══ DATA FOR THIS TASK ══
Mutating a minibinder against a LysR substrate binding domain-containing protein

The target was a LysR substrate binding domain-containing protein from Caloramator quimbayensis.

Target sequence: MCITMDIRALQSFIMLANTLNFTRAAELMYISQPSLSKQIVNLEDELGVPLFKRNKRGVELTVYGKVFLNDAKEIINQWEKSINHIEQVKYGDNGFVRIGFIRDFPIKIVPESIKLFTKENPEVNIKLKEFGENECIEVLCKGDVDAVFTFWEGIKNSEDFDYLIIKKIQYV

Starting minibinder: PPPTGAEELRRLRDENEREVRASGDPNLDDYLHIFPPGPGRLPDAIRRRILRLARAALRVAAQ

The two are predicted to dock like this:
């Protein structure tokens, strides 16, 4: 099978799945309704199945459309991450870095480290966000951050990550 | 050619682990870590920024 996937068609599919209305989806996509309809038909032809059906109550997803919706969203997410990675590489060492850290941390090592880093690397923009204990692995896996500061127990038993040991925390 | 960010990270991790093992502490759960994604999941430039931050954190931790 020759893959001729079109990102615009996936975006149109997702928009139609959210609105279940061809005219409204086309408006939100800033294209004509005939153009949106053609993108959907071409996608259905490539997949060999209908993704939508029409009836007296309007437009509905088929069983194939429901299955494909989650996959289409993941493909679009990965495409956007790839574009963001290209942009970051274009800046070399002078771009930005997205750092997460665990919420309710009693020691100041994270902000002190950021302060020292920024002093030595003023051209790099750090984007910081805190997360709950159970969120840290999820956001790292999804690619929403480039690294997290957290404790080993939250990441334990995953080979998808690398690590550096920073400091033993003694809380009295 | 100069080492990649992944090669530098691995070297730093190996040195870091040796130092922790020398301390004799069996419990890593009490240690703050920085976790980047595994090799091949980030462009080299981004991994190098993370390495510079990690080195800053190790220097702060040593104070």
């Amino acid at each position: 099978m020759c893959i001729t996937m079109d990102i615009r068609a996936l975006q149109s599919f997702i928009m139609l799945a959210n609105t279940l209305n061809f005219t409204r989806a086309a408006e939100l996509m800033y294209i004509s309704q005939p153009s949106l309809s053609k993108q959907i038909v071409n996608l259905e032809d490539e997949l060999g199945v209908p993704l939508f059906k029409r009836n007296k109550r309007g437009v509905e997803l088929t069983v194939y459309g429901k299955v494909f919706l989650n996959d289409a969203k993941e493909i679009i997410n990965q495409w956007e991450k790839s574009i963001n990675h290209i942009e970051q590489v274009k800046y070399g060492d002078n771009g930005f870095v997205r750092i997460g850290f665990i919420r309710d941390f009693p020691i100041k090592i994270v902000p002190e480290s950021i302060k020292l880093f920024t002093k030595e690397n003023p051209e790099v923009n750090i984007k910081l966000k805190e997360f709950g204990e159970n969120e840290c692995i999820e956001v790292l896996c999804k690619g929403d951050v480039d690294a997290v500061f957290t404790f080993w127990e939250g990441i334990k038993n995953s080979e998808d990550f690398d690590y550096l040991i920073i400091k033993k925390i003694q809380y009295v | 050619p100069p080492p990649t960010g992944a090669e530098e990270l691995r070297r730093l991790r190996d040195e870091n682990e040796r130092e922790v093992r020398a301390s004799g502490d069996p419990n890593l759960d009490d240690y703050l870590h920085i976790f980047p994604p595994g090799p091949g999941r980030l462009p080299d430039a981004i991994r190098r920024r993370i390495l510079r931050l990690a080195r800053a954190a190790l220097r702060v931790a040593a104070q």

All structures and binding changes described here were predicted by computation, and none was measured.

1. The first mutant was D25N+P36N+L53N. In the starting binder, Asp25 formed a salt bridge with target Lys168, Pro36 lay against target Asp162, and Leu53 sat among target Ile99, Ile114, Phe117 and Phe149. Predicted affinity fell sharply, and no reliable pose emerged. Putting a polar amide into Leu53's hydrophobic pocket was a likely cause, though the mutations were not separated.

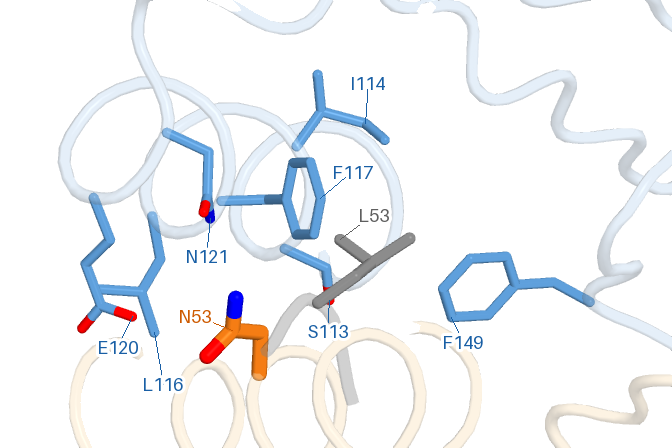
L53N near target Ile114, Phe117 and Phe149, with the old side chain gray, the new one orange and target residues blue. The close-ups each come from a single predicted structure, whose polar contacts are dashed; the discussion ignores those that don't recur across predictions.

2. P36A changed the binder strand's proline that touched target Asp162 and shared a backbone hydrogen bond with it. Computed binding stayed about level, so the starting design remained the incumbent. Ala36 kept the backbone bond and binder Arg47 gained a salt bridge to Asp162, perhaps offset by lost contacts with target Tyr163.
═══
Return the records above exactly as written. Do not include their images.

**SOLUTION TO THE PROBLEM:**
Mutating a minibinder against a LysR substrate binding domain-containing protein

The target was a LysR substrate binding domain-containing protein from Caloramator quimbayensis.

Target sequence: MCITMDIRALQSFIMLANTLNFTRAAELMYISQPSLSKQIVNLEDELGVPLFKRNKRGVELTVYGKVFLNDAKEIINQWEKSINHIEQVKYGDNGFVRIGFIRDFPIKIVPESIKLFTKENPEVNIKLKEFGENECIEVLCKGDVDAVFTFWEGIKNSEDFDYLIIKKIQYV

Starting minibinder: PPPTGAEELRRLRDENEREVRASGDPNLDDYLHIFPPGPGRLPDAIRRRILRLARAALRVAAQ

The two are predicted to dock like this:
């Protein structure tokens, strides 16, 4: 099978799945309704199945459309991450870095480290966000951050990550 | 050619682990870590920024 996937068609599919209305989806996509309809038909032809059906109550997803919706969203997410990675590489060492850290941390090592880093690397923009204990692995896996500061127990038993040991925390 | 960010990270991790093992502490759960994604999941430039931050954190931790 020759893959001729079109990102615009996936975006149109997702928009139609959210609105279940061809005219409204086309408006939100800033294209004509005939153009949106053609993108959907071409996608259905490539997949060999209908993704939508029409009836007296309007437009509905088929069983194939429901299955494909989650996959289409993941493909679009990965495409956007790839574009963001290209942009970051274009800046070399002078771009930005997205750092997460665990919420309710009693020691100041994270902000002190950021302060020292920024002093030595003023051209790099750090984007910081805190997360709950159970969120840290999820956001790292999804690619929403480039690294997290957290404790080993939250990441334990995953080979998808690398690590550096920073400091033993003694809380009295 | 100069080492990649992944090669530098691995070297730093190996040195870091040796130092922790020398301390004799069996419990890593009490240690703050920085976790980047595994090799091949980030462009080299981004991994190098993370390495510079990690080195800053190790220097702060040593104070």
């Amino acid at each position: 099978m020759c893959i001729t996937m079109d990102i615009r068609a996936l975006q149109s599919f997702i928009m139609l799945a959210n609105t279940l209305n061809f005219t409204r989806a086309a408006e939100l996509m800033y294209i004509s309704q005939p153009s949106l309809s053609k993108q959907i038909v071409n996608l259905e032809d490539e997949l060999g199945v209908p993704l939508f059906k029409r009836n007296k109550r309007g437009v509905e997803l088929t069983v194939y459309g429901k299955v494909f919706l989650n996959d289409a969203k993941e493909i679009i997410n990965q495409w956007e991450k790839s574009i963001n990675h290209i942009e970051q590489v274009k800046y070399g060492d002078n771009g930005f870095v997205r750092i997460g850290f665990i919420r309710d941390f009693p020691i100041k090592i994270v902000p002190e480290s950021i302060k020292l880093f920024t002093k030595e690397n003023p051209e790099v923009n750090i984007k910081l966000k805190e997360f709950g204990e159970n969120e840290c692995i999820e956001v790292l896996c999804k690619g929403d951050v480039d690294a997290v500061f957290t404790f080993w127990e939250g990441i334990k038993n995953s080979e998808d990550f690398d690590y550096l040991i920073i400091k033993k925390i003694q809380y009295v | 050619p100069p080492p990649t960010g992944a090669e530098e990270l691995r070297r730093l991790r190996d040195e870091n682990e040796r130092e922790v093992r020398a301390s004799g502490d069996p419990n890593l759960d009490d240690y703050l870590h920085i976790f980047p994604p595994g090799p091949g999941r980030l462009p080299d430039a981004i991994r190098r920024r993370i390495l510079r931050l990690a080195r800053a954190a190790l220097r702060v931790a040593a104070q």

All structures and binding changes described here were predicted by computation, and none was measured.

1. The first mutant was D25N+P36N+L53N. In the starting binder, Asp25 formed a salt bridge with target Lys168, Pro36 lay against target Asp162, and Leu53 sat among target Ile99, Ile114, Phe117 and Phe149. Predicted affinity fell sharply, and no reliable pose emerged. Putting a polar amide into Leu53's hydrophobic pocket was a likely cause, though the mutations were not separated.

L53N near target Ile114, Phe117 and Phe149, with the old side chain gray, the new one orange and target residues blue. The close-ups each come from a single predicted structure, whose polar contacts are dashed; the discussion ignores those that don't recur across predictions.

2. P36A changed the binder strand's proline that touched target Asp162 and shared a backbone hydrogen bond with it. Computed binding stayed about level, so the starting design remained the incumbent. Ala36 kept the backbone bond and binder Arg47 gained a salt bridge to Asp162, perhaps offset by lost contacts with target Tyr163.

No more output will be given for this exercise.